YOUR OBJECTIVE: Output the listing below, keeping each line exactly as it stands.

-.-.-

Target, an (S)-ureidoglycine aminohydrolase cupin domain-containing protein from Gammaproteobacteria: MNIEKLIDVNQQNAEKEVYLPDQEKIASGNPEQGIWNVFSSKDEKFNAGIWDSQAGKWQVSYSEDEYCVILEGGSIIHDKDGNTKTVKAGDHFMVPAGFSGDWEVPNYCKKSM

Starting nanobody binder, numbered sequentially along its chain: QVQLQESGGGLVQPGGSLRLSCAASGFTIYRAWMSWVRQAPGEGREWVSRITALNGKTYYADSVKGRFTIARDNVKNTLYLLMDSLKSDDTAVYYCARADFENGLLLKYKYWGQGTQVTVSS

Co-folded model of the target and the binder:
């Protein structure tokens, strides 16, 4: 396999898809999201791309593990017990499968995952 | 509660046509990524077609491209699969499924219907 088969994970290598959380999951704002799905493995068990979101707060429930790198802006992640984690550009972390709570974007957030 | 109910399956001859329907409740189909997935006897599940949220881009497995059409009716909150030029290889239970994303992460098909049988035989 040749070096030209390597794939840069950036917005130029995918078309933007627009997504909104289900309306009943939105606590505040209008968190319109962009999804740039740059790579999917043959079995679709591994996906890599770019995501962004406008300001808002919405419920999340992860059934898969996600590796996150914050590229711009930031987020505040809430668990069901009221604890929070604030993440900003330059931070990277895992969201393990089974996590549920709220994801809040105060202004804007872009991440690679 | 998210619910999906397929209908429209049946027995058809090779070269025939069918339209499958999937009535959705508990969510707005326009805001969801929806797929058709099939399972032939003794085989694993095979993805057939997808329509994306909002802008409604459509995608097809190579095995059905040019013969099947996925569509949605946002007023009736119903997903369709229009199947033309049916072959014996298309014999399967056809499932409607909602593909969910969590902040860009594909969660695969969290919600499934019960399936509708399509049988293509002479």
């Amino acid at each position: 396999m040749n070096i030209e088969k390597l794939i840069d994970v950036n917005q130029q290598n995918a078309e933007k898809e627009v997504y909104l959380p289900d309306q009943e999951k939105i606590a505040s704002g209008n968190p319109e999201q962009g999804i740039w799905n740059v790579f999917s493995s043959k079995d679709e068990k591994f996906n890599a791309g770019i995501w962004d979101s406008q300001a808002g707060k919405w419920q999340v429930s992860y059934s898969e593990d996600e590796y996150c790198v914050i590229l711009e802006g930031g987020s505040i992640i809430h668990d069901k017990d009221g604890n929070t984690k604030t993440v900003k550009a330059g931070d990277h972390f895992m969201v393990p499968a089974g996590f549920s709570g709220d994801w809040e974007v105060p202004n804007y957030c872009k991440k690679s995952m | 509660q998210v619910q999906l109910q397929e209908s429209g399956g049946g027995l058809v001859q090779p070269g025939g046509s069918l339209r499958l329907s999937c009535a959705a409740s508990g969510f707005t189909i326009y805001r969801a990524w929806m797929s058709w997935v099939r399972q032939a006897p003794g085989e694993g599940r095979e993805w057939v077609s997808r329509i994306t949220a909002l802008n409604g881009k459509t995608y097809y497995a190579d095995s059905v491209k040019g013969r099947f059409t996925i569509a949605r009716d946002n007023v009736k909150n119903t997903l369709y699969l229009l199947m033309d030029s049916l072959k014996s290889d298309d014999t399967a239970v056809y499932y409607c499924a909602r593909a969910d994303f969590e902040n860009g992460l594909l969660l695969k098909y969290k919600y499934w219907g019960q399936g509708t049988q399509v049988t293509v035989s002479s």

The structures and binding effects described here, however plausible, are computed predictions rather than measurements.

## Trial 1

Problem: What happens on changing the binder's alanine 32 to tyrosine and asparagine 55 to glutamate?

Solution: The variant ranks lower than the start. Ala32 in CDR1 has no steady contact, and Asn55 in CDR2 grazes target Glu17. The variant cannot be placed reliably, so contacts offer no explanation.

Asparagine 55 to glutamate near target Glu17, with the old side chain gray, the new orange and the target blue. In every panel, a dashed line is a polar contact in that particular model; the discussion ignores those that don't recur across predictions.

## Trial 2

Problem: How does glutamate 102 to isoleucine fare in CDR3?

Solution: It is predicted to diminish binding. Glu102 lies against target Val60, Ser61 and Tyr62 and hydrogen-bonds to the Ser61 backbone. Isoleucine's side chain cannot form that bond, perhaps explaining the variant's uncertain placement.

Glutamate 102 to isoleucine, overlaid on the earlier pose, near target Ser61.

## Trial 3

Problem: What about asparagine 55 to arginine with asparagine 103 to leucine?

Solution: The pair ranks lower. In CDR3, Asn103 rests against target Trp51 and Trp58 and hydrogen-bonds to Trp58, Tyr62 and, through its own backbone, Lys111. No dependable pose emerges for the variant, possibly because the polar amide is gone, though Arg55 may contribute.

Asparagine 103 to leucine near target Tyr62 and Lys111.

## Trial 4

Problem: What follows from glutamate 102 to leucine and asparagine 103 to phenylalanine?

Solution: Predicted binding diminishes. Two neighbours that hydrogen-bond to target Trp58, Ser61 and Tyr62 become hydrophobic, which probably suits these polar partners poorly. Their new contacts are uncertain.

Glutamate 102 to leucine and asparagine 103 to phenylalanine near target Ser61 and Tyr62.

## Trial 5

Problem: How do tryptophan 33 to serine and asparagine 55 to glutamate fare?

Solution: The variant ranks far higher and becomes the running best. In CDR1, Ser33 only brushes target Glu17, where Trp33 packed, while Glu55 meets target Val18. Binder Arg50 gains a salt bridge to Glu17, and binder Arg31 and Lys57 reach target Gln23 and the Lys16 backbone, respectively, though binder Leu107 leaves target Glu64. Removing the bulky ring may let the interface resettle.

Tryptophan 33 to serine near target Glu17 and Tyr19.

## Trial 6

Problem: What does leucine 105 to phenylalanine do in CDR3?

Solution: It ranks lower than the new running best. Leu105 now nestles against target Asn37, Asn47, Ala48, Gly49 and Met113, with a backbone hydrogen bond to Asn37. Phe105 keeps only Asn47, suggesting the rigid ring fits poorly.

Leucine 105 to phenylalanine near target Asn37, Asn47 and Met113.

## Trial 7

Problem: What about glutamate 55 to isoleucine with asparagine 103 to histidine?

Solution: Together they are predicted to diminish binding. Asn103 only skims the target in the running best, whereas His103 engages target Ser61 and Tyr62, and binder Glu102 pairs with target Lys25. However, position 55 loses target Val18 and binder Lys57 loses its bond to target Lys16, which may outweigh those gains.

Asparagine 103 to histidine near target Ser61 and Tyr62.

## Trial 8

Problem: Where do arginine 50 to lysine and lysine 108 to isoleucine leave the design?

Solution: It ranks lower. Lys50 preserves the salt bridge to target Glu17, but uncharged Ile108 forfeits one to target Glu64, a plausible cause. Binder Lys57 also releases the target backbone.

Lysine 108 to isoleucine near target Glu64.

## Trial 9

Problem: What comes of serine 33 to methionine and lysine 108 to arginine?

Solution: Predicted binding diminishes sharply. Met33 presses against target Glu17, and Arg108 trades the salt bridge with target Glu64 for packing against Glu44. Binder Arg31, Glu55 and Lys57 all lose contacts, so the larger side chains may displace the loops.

-.-.-

EXERCISE ANSWER:
Target, an (S)-ureidoglycine aminohydrolase cupin domain-containing protein from Gammaproteobacteria: MNIEKLIDVNQQNAEKEVYLPDQEKIASGNPEQGIWNVFSSKDEKFNAGIWDSQAGKWQVSYSEDEYCVILEGGSIIHDKDGNTKTVKAGDHFMVPAGFSGDWEVPNYCKKSM

Starting nanobody binder, numbered sequentially along its chain: QVQLQESGGGLVQPGGSLRLSCAASGFTIYRAWMSWVRQAPGEGREWVSRITALNGKTYYADSVKGRFTIARDNVKNTLYLLMDSLKSDDTAVYYCARADFENGLLLKYKYWGQGTQVTVSS

Co-folded model of the target and the binder:
């Protein structure tokens, strides 16, 4: 396999898809999201791309593990017990499968995952 | 509660046509990524077609491209699969499924219907 088969994970290598959380999951704002799905493995068990979101707060429930790198802006992640984690550009972390709570974007957030 | 109910399956001859329907409740189909997935006897599940949220881009497995059409009716909150030029290889239970994303992460098909049988035989 040749070096030209390597794939840069950036917005130029995918078309933007627009997504909104289900309306009943939105606590505040209008968190319109962009999804740039740059790579999917043959079995679709591994996906890599770019995501962004406008300001808002919405419920999340992860059934898969996600590796996150914050590229711009930031987020505040809430668990069901009221604890929070604030993440900003330059931070990277895992969201393990089974996590549920709220994801809040105060202004804007872009991440690679 | 998210619910999906397929209908429209049946027995058809090779070269025939069918339209499958999937009535959705508990969510707005326009805001969801929806797929058709099939399972032939003794085989694993095979993805057939997808329509994306909002802008409604459509995608097809190579095995059905040019013969099947996925569509949605946002007023009736119903997903369709229009199947033309049916072959014996298309014999399967056809499932409607909602593909969910969590902040860009594909969660695969969290919600499934019960399936509708399509049988293509002479």
């Amino acid at each position: 396999m040749n070096i030209e088969k390597l794939i840069d994970v950036n917005q130029q290598n995918a078309e933007k898809e627009v997504y909104l959380p289900d309306q009943e999951k939105i606590a505040s704002g209008n968190p319109e999201q962009g999804i740039w799905n740059v790579f999917s493995s043959k079995d679709e068990k591994f996906n890599a791309g770019i995501w962004d979101s406008q300001a808002g707060k919405w419920q999340v429930s992860y059934s898969e593990d996600e590796y996150c790198v914050i590229l711009e802006g930031g987020s505040i992640i809430h668990d069901k017990d009221g604890n929070t984690k604030t993440v900003k550009a330059g931070d990277h972390f895992m969201v393990p499968a089974g996590f549920s709570g709220d994801w809040e974007v105060p202004n804007y957030c872009k991440k690679s995952m | 509660q998210v619910q999906l109910q397929e209908s429209g399956g049946g027995l058809v001859q090779p070269g025939g046509s069918l339209r499958l329907s999937c009535a959705a409740s508990g969510f707005t189909i326009y805001r969801a990524w929806m797929s058709w997935v099939r399972q032939a006897p003794g085989e694993g599940r095979e993805w057939v077609s997808r329509i994306t949220a909002l802008n409604g881009k459509t995608y097809y497995a190579d095995s059905v491209k040019g013969r099947f059409t996925i569509a949605r009716d946002n007023v009736k909150n119903t997903l369709y699969l229009l199947m033309d030029s049916l072959k014996s290889d298309d014999t399967a239970v056809y499932y409607c499924a909602r593909a969910d994303f969590e902040n860009g992460l594909l969660l695969k098909y969290k919600y499934w219907g019960q399936g509708t049988q399509v049988t293509v035989s002479s």

The structures and binding effects described here, however plausible, are computed predictions rather than measurements.

## Trial 1

Problem: What happens on changing the binder's alanine 32 to tyrosine and asparagine 55 to glutamate?

Solution: The variant ranks lower than the start. Ala32 in CDR1 has no steady contact, and Asn55 in CDR2 grazes target Glu17. The variant cannot be placed reliably, so contacts offer no explanation.

Asparagine 55 to glutamate near target Glu17, with the old side chain gray, the new orange and the target blue. In every panel, a dashed line is a polar contact in that particular model; the discussion ignores those that don't recur across predictions.

## Trial 2

Problem: How does glutamate 102 to isoleucine fare in CDR3?

Solution: It is predicted to diminish binding. Glu102 lies against target Val60, Ser61 and Tyr62 and hydrogen-bonds to the Ser61 backbone. Isoleucine's side chain cannot form that bond, perhaps explaining the variant's uncertain placement.

Glutamate 102 to isoleucine, overlaid on the earlier pose, near target Ser61.

## Trial 3

Problem: What about asparagine 55 to arginine with asparagine 103 to leucine?

Solution: The pair ranks lower. In CDR3, Asn103 rests against target Trp51 and Trp58 and hydrogen-bonds to Trp58, Tyr62 and, through its own backbone, Lys111. No dependable pose emerges for the variant, possibly because the polar amide is gone, though Arg55 may contribute.

Asparagine 103 to leucine near target Tyr62 and Lys111.

## Trial 4

Problem: What follows from glutamate 102 to leucine and asparagine 103 to phenylalanine?

Solution: Predicted binding diminishes. Two neighbours that hydrogen-bond to target Trp58, Ser61 and Tyr62 become hydrophobic, which probably suits these polar partners poorly. Their new contacts are uncertain.

Glutamate 102 to leucine and asparagine 103 to phenylalanine near target Ser61 and Tyr62.

## Trial 5

Problem: How do tryptophan 33 to serine and asparagine 55 to glutamate fare?

Solution: The variant ranks far higher and becomes the running best. In CDR1, Ser33 only brushes target Glu17, where Trp33 packed, while Glu55 meets target Val18. Binder Arg50 gains a salt bridge to Glu17, and binder Arg31 and Lys57 reach target Gln23 and the Lys16 backbone, respectively, though binder Leu107 leaves target Glu64. Removing the bulky ring may let the interface resettle.

Tryptophan 33 to serine near target Glu17 and Tyr19.

## Trial 6

Problem: What does leucine 105 to phenylalanine do in CDR3?

Solution: It ranks lower than the new running best. Leu105 now nestles against target Asn37, Asn47, Ala48, Gly49 and Met113, with a backbone hydrogen bond to Asn37. Phe105 keeps only Asn47, suggesting the rigid ring fits poorly.

Leucine 105 to phenylalanine near target Asn37, Asn47 and Met113.

## Trial 7

Problem: What about glutamate 55 to isoleucine with asparagine 103 to histidine?

Solution: Together they are predicted to diminish binding. Asn103 only skims the target in the running best, whereas His103 engages target Ser61 and Tyr62, and binder Glu102 pairs with target Lys25. However, position 55 loses target Val18 and binder Lys57 loses its bond to target Lys16, which may outweigh those gains.

Asparagine 103 to histidine near target Ser61 and Tyr62.

## Trial 8

Problem: Where do arginine 50 to lysine and lysine 108 to isoleucine leave the design?

Solution: It ranks lower. Lys50 preserves the salt bridge to target Glu17, but uncharged Ile108 forfeits one to target Glu64, a plausible cause. Binder Lys57 also releases the target backbone.

Lysine 108 to isoleucine near target Glu64.

## Trial 9

Problem: What comes of serine 33 to methionine and lysine 108 to arginine?

Solution: Predicted binding diminishes sharply. Met33 presses against target Glu17, and Arg108 trades the salt bridge with target Glu64 for packing against Glu44. Binder Arg31, Glu55 and Lys57 all lose contacts, so the larger side chains may displace the loops.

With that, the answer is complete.